Introduction to Modelling

  • Modelling involves creating mathematical models to describe real-world situations.
  • A mathematical model is a mathematical representation, often in the form of a function, of a system or process that helps to predict or understand its behaviour.
  • The process of modelling usually involves making assumptions, simplifying situations and dealing with a certain amount of uncertainty.

Steps in Modelling

  • A typical problem-solving cycle in modelling includes: identify problem, formulate a model, solve the model, validate the model and interpret the model results.
  • The process is iterative, meaning it is often necessary to revise and refine the model based on the results of validation or when new information becomes available.

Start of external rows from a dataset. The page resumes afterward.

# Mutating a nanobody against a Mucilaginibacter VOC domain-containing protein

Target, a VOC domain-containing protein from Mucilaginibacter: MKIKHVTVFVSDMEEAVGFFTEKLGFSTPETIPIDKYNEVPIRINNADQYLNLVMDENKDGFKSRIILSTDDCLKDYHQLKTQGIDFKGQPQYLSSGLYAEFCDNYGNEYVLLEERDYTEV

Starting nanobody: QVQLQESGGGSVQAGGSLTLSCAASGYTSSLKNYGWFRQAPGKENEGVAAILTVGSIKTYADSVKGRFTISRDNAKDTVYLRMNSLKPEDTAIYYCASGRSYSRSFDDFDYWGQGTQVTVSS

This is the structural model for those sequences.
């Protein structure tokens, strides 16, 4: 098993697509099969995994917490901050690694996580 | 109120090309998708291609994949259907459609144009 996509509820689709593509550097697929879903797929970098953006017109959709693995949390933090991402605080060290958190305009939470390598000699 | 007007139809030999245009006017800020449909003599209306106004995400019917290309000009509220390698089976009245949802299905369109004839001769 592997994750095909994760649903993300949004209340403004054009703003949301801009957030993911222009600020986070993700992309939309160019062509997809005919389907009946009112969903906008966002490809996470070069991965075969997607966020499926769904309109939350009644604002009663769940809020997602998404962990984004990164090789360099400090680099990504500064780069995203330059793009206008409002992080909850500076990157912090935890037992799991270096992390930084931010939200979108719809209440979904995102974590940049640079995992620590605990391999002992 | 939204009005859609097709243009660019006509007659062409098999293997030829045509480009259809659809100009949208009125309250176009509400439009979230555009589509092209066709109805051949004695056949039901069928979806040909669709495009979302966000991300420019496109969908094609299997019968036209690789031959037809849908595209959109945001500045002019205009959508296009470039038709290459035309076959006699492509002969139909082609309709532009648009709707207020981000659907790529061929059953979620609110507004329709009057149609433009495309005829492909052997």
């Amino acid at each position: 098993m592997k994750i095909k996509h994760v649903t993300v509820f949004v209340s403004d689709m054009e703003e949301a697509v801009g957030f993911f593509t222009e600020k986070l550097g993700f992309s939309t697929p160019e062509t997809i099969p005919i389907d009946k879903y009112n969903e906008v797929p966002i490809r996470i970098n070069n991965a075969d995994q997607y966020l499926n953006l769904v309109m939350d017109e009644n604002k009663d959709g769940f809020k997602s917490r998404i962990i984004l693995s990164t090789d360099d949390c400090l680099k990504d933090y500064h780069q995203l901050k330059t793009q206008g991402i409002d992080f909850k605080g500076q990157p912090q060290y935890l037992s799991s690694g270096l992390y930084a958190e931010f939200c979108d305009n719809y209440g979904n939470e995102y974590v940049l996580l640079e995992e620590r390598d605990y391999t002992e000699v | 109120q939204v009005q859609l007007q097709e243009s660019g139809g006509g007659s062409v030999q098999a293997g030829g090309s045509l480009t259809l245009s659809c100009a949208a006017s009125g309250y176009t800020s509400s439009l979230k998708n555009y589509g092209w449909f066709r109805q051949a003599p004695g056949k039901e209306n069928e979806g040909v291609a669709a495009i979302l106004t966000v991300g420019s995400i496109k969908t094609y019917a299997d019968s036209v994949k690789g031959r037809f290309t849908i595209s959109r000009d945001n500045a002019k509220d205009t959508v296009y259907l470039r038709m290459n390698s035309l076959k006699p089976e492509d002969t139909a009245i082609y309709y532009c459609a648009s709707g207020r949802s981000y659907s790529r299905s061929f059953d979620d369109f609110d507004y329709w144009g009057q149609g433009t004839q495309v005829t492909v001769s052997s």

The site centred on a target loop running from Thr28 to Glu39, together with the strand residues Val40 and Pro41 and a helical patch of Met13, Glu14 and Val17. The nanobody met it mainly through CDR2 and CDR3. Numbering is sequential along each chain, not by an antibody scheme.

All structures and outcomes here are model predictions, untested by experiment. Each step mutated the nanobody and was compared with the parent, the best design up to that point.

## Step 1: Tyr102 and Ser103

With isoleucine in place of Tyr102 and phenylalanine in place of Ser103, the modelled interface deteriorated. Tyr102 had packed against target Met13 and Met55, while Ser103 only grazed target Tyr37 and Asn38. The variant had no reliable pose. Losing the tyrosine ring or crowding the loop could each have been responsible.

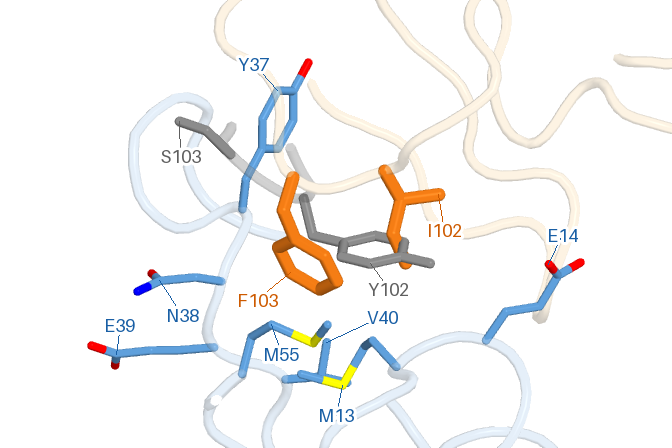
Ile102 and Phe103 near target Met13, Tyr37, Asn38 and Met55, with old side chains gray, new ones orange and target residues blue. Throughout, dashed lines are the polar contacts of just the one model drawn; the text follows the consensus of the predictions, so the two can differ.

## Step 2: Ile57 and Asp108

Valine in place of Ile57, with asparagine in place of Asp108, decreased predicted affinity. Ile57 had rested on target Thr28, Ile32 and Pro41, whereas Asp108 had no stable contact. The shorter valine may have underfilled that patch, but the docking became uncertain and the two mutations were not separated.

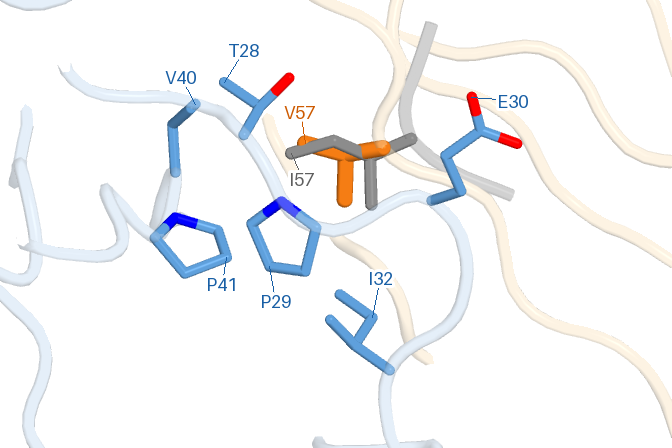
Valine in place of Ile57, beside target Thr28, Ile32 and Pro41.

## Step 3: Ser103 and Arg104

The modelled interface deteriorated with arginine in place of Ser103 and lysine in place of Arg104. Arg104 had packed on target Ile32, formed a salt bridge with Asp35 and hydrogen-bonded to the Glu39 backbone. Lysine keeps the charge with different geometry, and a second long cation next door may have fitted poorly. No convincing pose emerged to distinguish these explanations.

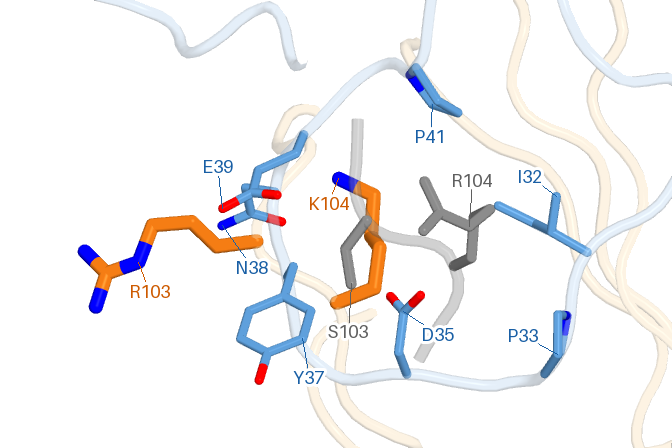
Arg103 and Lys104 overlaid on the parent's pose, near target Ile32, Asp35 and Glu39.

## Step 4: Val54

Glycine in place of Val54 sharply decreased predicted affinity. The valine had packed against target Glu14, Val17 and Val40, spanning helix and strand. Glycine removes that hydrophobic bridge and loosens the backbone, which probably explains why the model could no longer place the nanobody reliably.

Use of Functions in Modelling

  • Functions serve as the primary tool in creating mathematical models due to their ability to represent relationships.
  • The choice of a particular type of function (such as linear, quadratic, exponential etc.) depends on the nature and details of the situation being modelled.

Goodness of Fit

  • The concept of goodness of fit refers to the level of agreement between observed data and the predictions made by a model.
  • Techniques like least-squares regression are often employed to optimise the ‘fit’ of a model to data

Validity and Limitations of Models

  • The validity of a model is judged by the extent to which the assumptions and simplifications made accurately represent the system being modelled.
  • A model can be valid for some purposes and not for others. Understanding the limitations of a model is equally important to prevent misuse.

Example Modelling Problems

  • Modelling problems might include predicting population growth using exponential functions, analysing motion under gravity using quadratic functions, or interpreting periodic phenomena using trigonometric functions.
  • Each of these examples require different functions and assumptions to create a model that can accurately answer specific questions or predict certain outcomes.